Segment Open
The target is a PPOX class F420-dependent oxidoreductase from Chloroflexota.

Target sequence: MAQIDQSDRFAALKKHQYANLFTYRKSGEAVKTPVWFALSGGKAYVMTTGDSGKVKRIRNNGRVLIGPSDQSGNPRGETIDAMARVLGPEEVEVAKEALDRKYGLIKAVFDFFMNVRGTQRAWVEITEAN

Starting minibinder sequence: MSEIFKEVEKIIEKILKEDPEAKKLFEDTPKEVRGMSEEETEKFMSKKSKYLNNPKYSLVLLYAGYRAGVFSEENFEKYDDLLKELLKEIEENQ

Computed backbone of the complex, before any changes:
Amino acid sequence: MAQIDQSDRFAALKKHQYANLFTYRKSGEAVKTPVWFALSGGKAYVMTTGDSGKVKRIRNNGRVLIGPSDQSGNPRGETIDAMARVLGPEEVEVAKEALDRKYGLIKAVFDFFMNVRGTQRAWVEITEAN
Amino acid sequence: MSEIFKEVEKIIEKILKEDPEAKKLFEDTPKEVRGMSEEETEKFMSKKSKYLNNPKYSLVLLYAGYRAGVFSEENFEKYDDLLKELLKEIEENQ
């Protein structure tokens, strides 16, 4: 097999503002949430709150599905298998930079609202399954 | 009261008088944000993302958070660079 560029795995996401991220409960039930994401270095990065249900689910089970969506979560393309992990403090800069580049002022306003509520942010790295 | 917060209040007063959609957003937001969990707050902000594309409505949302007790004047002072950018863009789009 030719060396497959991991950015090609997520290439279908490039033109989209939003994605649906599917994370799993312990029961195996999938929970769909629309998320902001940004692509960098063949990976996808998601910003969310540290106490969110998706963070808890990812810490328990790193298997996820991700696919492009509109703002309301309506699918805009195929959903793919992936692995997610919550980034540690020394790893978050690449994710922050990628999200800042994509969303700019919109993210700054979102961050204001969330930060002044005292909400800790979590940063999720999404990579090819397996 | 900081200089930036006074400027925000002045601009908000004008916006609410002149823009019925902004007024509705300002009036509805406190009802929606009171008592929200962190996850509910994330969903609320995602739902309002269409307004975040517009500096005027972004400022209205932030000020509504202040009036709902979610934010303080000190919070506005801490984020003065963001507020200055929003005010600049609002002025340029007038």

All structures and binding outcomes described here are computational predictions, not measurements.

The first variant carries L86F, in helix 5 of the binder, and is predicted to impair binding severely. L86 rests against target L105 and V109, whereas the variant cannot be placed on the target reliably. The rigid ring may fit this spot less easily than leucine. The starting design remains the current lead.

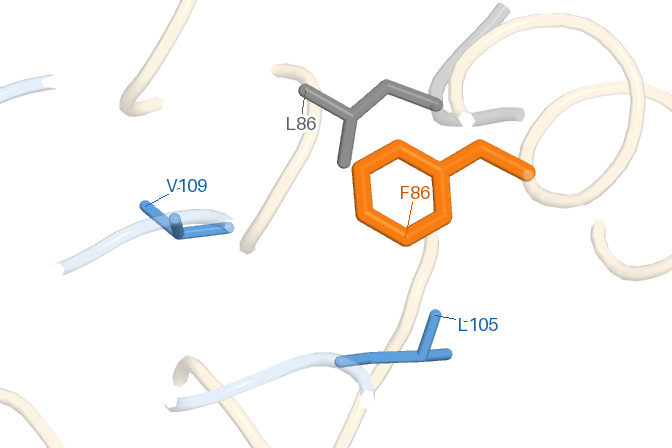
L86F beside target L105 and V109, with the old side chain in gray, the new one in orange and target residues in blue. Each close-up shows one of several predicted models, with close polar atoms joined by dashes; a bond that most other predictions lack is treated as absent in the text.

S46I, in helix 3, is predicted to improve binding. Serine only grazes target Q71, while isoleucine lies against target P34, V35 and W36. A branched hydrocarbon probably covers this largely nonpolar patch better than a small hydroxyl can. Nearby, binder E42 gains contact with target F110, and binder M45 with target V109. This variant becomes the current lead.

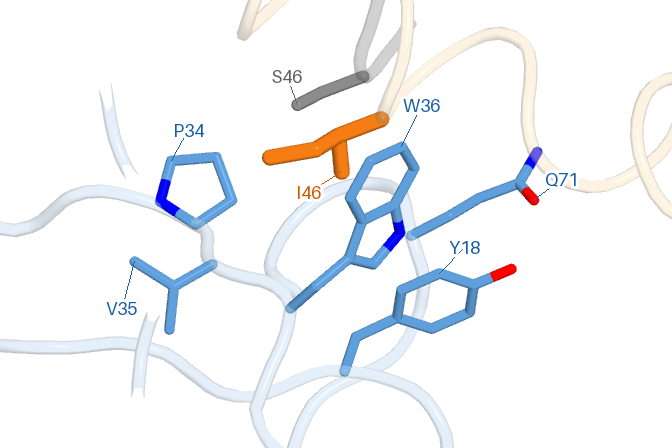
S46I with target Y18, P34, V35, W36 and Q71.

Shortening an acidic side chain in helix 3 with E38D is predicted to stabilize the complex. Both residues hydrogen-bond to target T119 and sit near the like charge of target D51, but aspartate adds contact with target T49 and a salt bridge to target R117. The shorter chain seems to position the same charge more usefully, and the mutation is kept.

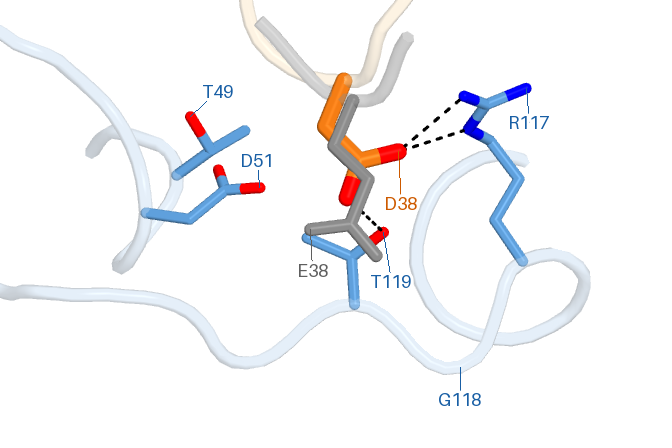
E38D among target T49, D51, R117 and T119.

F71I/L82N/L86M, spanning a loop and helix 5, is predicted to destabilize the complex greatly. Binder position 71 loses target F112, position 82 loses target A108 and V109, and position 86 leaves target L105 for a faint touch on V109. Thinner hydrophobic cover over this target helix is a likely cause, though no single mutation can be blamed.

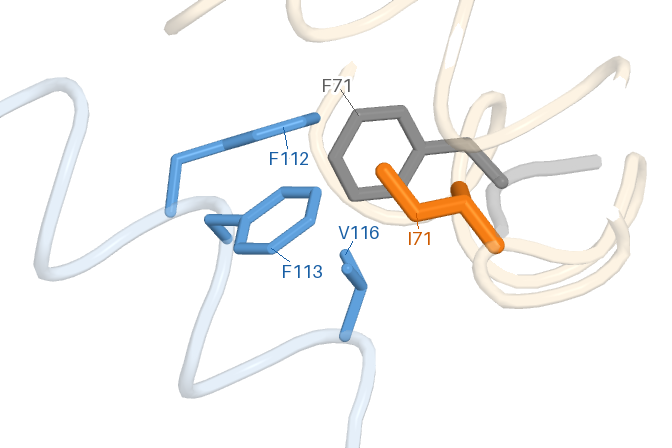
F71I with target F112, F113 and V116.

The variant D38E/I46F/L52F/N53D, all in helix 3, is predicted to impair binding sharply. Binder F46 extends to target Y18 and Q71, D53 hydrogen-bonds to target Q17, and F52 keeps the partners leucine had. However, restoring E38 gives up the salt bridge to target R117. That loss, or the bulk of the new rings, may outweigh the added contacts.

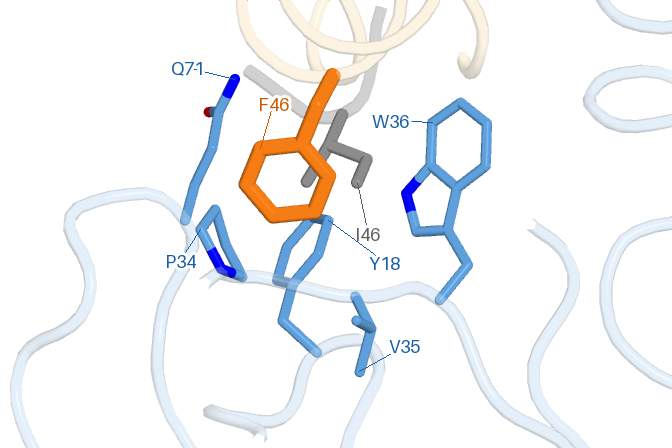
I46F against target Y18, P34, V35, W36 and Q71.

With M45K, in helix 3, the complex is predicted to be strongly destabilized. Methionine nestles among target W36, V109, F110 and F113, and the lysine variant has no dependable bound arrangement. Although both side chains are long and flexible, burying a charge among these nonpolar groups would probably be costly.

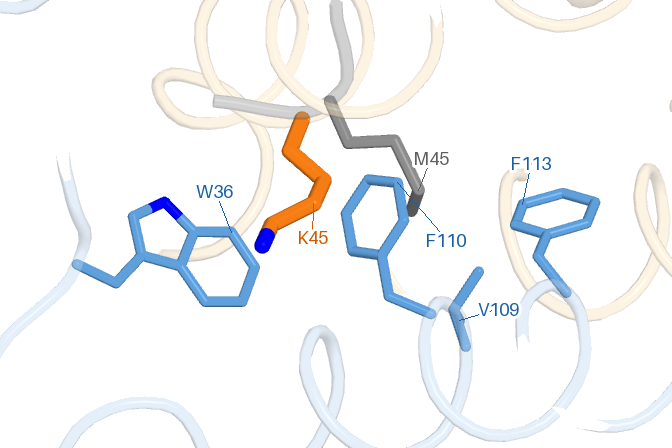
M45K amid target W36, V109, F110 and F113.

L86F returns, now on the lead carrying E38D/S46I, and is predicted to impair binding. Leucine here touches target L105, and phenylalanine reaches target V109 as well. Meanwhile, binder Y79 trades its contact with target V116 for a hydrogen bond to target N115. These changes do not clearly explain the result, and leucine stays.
Segment Closed
Segment Open
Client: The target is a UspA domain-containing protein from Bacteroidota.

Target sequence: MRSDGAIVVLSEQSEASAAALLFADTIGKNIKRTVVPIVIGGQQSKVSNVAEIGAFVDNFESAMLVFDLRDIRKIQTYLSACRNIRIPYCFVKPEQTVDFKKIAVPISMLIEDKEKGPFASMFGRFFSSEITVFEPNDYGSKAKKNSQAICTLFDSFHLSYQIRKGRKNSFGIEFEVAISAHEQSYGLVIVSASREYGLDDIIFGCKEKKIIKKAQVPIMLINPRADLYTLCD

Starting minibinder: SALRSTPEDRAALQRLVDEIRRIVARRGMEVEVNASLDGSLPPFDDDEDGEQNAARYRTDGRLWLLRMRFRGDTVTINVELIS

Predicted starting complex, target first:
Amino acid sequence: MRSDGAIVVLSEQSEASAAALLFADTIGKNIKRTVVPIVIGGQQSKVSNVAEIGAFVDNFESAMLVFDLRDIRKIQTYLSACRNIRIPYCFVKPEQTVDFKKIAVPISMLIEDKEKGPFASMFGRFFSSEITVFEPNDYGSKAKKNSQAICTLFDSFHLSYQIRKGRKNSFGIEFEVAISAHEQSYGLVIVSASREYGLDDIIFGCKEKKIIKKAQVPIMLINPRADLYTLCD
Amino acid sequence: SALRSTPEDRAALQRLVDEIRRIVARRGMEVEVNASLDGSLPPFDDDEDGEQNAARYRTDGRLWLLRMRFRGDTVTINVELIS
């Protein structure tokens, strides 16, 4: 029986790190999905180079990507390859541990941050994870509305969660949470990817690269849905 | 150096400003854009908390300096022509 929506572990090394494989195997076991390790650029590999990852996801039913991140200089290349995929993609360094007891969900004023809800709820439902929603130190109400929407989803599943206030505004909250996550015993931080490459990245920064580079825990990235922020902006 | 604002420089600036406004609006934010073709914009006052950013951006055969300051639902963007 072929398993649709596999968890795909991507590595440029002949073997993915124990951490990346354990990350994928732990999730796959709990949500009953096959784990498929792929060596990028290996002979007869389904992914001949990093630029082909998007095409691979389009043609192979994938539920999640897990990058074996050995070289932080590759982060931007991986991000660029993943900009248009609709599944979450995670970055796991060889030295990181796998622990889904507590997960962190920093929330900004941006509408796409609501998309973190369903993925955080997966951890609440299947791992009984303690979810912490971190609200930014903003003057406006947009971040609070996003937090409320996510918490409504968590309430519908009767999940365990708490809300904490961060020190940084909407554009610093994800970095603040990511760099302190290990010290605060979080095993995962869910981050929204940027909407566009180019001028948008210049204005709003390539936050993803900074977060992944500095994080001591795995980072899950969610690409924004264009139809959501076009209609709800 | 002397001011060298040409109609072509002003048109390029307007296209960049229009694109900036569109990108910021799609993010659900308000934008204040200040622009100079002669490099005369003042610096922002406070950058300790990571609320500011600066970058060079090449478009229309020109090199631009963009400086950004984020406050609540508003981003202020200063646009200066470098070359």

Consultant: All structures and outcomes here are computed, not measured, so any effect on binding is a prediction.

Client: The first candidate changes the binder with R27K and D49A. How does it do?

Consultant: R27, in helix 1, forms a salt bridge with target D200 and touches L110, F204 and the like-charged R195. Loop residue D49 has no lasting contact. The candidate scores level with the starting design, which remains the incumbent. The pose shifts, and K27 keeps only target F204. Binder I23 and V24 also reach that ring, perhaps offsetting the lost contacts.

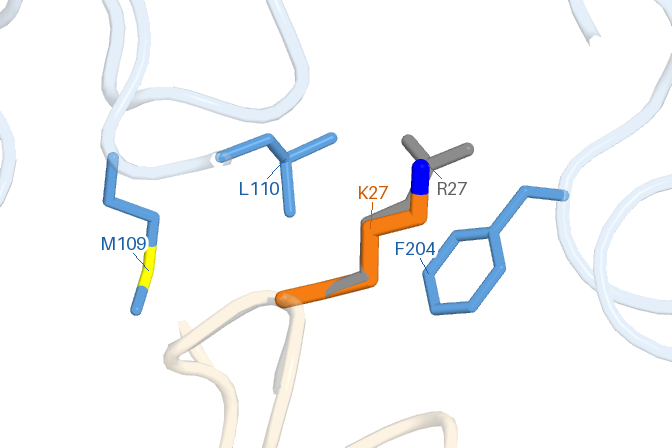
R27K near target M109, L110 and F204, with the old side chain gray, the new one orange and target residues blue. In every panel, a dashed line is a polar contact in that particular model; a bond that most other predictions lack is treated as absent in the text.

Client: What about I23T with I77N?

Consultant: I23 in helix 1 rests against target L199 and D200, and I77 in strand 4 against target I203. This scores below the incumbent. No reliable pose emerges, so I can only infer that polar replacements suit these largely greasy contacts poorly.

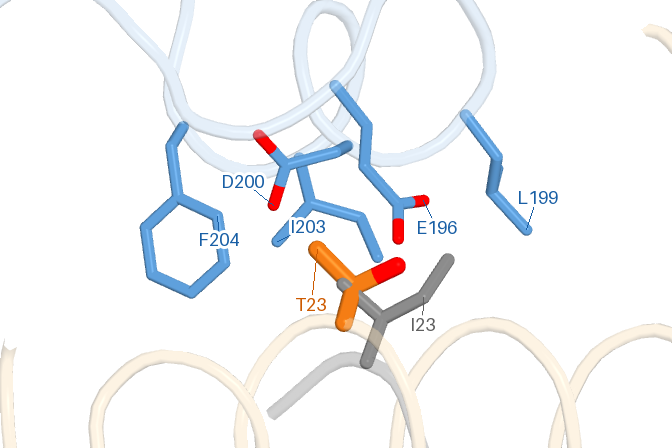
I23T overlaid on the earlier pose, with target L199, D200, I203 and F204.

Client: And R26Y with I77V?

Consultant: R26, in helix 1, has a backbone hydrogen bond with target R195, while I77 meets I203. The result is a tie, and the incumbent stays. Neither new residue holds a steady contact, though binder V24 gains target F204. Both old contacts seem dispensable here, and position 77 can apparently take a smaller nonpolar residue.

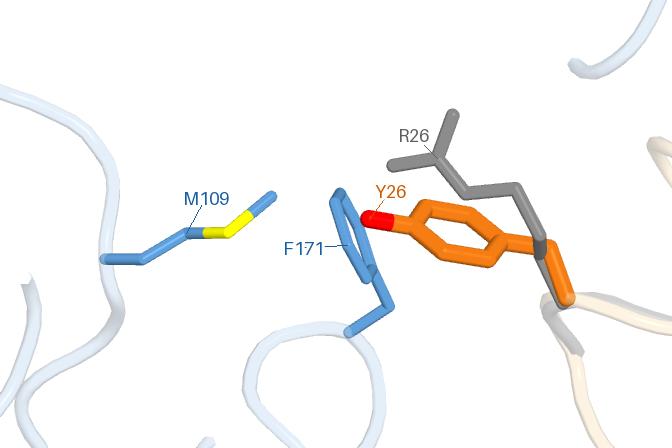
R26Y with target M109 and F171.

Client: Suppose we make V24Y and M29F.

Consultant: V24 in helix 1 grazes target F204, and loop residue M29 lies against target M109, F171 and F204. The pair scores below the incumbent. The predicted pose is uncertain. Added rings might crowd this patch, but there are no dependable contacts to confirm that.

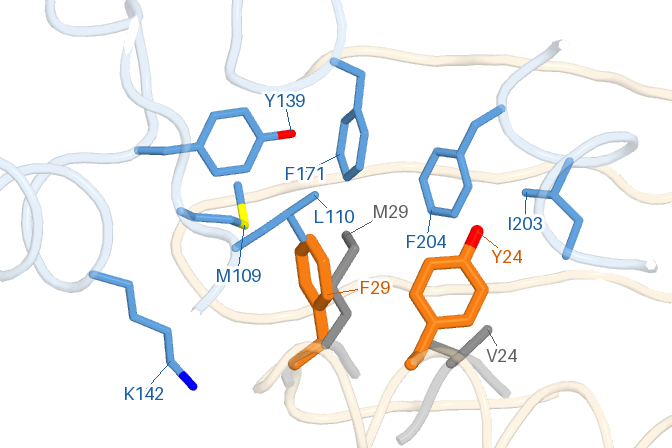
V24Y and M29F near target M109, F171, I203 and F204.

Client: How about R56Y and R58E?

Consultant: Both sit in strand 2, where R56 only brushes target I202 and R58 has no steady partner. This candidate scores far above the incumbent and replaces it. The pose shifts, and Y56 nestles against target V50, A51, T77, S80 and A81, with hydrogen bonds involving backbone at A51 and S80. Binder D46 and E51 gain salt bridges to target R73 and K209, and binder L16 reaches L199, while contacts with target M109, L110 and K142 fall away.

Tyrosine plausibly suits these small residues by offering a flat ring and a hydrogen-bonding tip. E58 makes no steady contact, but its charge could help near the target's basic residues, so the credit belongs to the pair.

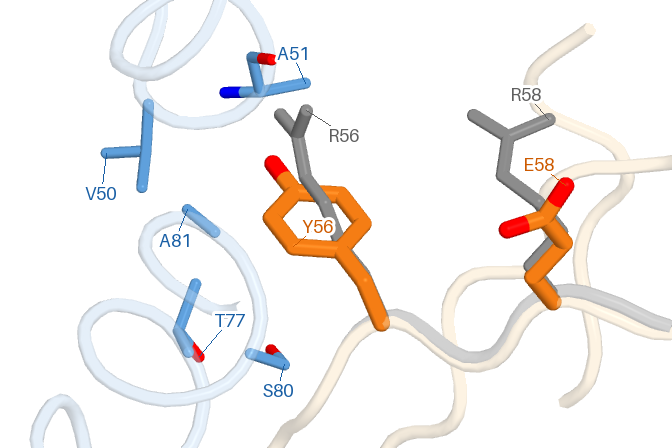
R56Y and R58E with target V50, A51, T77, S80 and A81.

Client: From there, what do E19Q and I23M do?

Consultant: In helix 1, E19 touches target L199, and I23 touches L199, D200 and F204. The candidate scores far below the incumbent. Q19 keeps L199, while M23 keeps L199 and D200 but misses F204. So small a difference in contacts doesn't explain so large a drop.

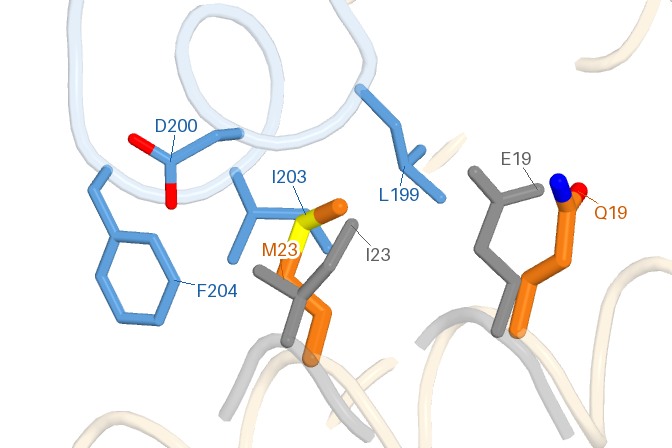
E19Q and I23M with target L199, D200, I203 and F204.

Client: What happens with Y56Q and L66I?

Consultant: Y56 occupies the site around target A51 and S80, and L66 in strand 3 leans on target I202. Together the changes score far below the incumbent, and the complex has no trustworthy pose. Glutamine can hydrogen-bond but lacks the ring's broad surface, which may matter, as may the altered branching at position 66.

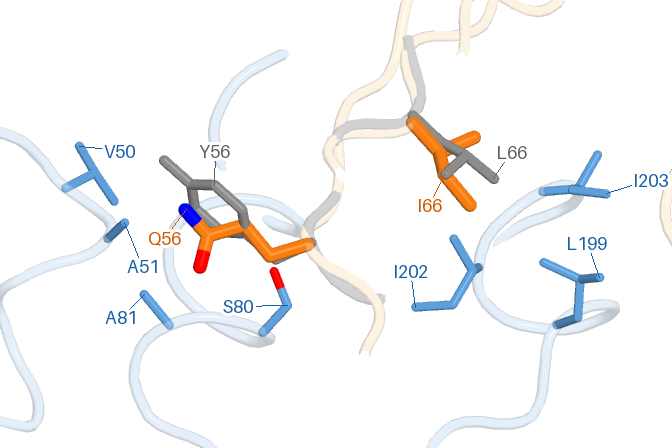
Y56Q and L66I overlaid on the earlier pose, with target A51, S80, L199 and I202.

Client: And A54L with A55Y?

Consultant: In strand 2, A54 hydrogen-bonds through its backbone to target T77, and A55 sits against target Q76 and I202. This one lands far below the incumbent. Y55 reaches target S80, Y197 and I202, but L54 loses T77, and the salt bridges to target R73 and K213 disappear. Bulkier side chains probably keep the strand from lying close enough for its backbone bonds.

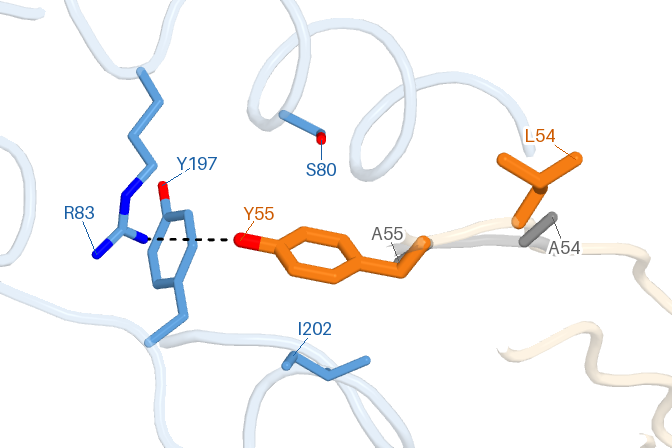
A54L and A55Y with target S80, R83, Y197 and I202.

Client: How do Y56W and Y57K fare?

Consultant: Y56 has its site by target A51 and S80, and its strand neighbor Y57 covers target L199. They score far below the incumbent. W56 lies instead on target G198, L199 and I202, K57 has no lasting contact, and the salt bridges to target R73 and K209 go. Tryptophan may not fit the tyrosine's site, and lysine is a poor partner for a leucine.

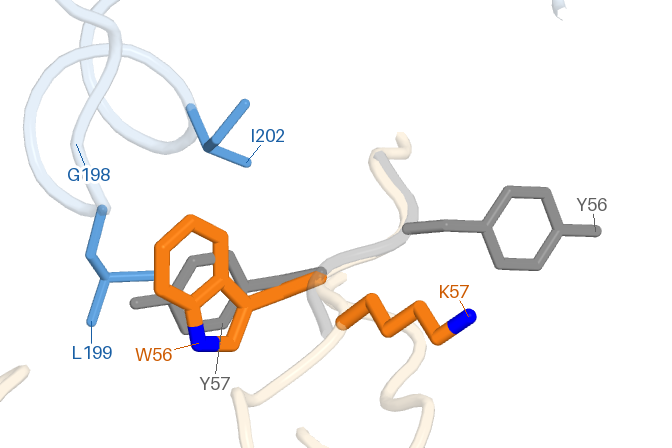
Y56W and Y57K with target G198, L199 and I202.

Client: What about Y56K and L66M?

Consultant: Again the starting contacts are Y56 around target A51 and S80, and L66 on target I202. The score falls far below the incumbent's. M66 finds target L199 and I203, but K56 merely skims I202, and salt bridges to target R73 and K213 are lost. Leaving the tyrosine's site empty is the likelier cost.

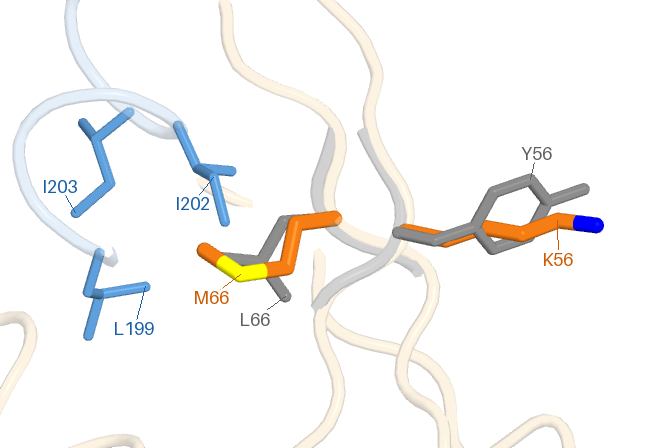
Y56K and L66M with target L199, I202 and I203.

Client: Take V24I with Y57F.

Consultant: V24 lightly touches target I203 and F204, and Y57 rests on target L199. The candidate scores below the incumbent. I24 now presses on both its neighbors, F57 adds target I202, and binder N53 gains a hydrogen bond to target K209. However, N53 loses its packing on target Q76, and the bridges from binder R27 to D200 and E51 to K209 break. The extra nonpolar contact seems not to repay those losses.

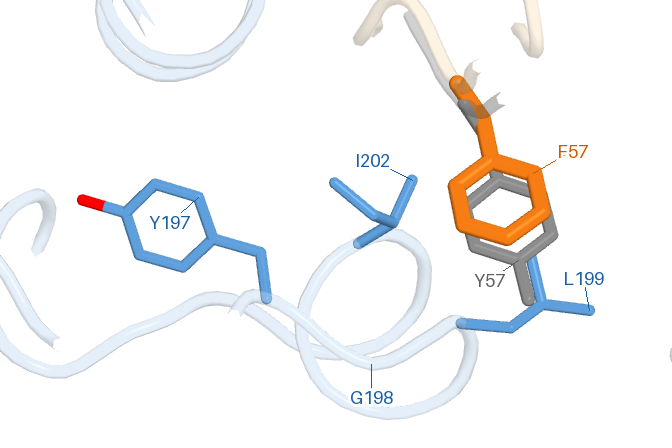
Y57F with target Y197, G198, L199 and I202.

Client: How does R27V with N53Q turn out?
Segment Closed
Instructions for the task. Would you please repeat exactly the lines above, starting at the line with "R26Y with target M109 and F171." and stopping at the line with "Client: Suppose we make V24Y and M29F.", both included?

Answer below.
R26Y with target M109 and F171.

Client: Suppose we make V24Y and M29F.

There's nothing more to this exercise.